Die deutschen niedergelassenen Ärzte stehen telemedizinischen Lösungen weitaus offener gegenüber als dies der seit einigen Jahren schwelende Streit um die elektronische Gesundheitskarte eCard vermuten lässt. Dies geht aus einer Umfrage hervor, die der Verband Deutscher Arztinformationssystemhersteller und Provider e.V. (VDAP) bei 440 hausärztlich tätigen Praktikern, Internisten, Pädiatern und Gynäkologen durchgeführt hat. Danach erwarten knapp mehr als die Hälfte der Befragten (52,5 Prozent) durch die Telematik Vorteile für ihre persönliche Praxissituation. Besonders gute Schulnoten bekamen dabei elektronische Notfalldaten (2,25), der elektronische Arztbrief (2,75) und die Arzneimittetherapiesicherheit (2,83).

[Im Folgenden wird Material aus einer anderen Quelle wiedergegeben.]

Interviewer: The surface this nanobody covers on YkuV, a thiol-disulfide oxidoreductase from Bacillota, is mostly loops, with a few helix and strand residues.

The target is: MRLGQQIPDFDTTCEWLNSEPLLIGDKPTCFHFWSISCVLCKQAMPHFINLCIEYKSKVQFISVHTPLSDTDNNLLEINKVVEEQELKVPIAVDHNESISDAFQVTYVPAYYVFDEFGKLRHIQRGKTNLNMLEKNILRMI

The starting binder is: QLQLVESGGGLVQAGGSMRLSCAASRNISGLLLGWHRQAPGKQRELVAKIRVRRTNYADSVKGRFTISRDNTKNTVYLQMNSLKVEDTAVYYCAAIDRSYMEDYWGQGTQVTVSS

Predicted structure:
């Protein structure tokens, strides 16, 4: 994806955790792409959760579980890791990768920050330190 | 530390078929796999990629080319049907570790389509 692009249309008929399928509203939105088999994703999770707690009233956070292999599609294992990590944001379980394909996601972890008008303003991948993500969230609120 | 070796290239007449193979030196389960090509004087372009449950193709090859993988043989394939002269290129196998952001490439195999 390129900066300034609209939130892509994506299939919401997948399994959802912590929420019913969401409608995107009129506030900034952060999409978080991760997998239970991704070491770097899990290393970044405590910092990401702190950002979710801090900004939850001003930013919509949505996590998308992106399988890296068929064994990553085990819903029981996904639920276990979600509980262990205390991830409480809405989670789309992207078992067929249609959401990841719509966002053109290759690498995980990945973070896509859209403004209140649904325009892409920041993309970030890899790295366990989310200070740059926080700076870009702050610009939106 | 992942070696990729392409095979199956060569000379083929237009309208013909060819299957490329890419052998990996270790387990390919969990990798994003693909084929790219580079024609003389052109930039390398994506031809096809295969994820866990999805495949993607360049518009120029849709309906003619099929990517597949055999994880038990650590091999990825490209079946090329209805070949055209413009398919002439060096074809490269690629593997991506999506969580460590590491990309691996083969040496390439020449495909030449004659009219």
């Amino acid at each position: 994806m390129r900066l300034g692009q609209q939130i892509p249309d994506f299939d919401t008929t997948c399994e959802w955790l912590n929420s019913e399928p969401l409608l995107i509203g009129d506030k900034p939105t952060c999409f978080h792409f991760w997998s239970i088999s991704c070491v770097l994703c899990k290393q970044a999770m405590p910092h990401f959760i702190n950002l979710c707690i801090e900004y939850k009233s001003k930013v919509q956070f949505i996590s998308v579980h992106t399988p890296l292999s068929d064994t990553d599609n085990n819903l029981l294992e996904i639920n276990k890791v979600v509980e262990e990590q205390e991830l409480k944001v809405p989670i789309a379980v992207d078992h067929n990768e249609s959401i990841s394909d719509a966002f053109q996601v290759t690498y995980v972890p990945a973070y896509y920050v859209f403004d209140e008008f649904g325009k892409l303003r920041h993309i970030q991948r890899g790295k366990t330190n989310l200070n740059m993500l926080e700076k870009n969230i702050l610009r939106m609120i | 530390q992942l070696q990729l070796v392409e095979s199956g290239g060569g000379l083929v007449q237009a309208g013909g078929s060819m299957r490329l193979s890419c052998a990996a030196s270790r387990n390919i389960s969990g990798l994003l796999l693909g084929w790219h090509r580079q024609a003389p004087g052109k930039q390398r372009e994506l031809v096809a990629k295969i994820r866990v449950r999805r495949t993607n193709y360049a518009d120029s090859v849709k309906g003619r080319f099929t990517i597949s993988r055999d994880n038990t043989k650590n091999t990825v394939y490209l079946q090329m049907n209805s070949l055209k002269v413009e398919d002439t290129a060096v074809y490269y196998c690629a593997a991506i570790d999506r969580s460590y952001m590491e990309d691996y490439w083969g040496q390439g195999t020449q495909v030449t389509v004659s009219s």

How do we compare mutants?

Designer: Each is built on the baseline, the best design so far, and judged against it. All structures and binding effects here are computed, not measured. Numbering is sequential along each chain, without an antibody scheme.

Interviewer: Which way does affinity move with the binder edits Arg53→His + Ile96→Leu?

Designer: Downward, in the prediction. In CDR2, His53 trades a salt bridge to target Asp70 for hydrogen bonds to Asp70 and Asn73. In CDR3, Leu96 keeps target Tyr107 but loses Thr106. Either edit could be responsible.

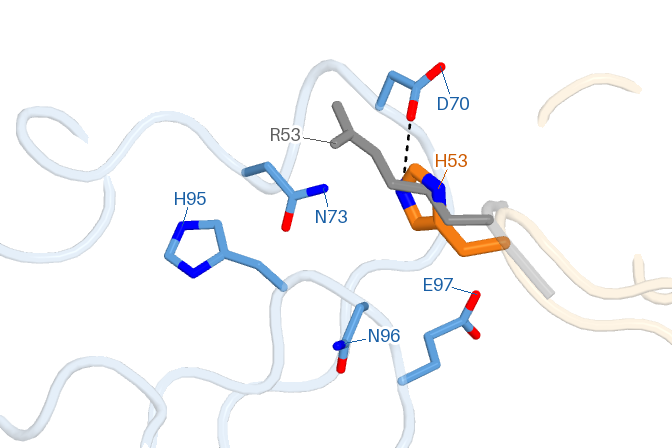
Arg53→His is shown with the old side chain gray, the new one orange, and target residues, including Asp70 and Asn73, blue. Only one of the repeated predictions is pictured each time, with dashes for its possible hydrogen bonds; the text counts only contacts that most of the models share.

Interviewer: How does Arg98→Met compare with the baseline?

Allerdings sehen die niedergelassenen Ärztinnen und Ärzte auch ein großes Konfliktpotenzial. 80,2 Prozent der Befragten sahen in Zusammenhang mit der Telematik Probleme mit dem Datenschutz. 92,3 Prozent erwarten, dass ihnen durch Telematikanwendungen laufende Aufwendungen und Kosten entstehen.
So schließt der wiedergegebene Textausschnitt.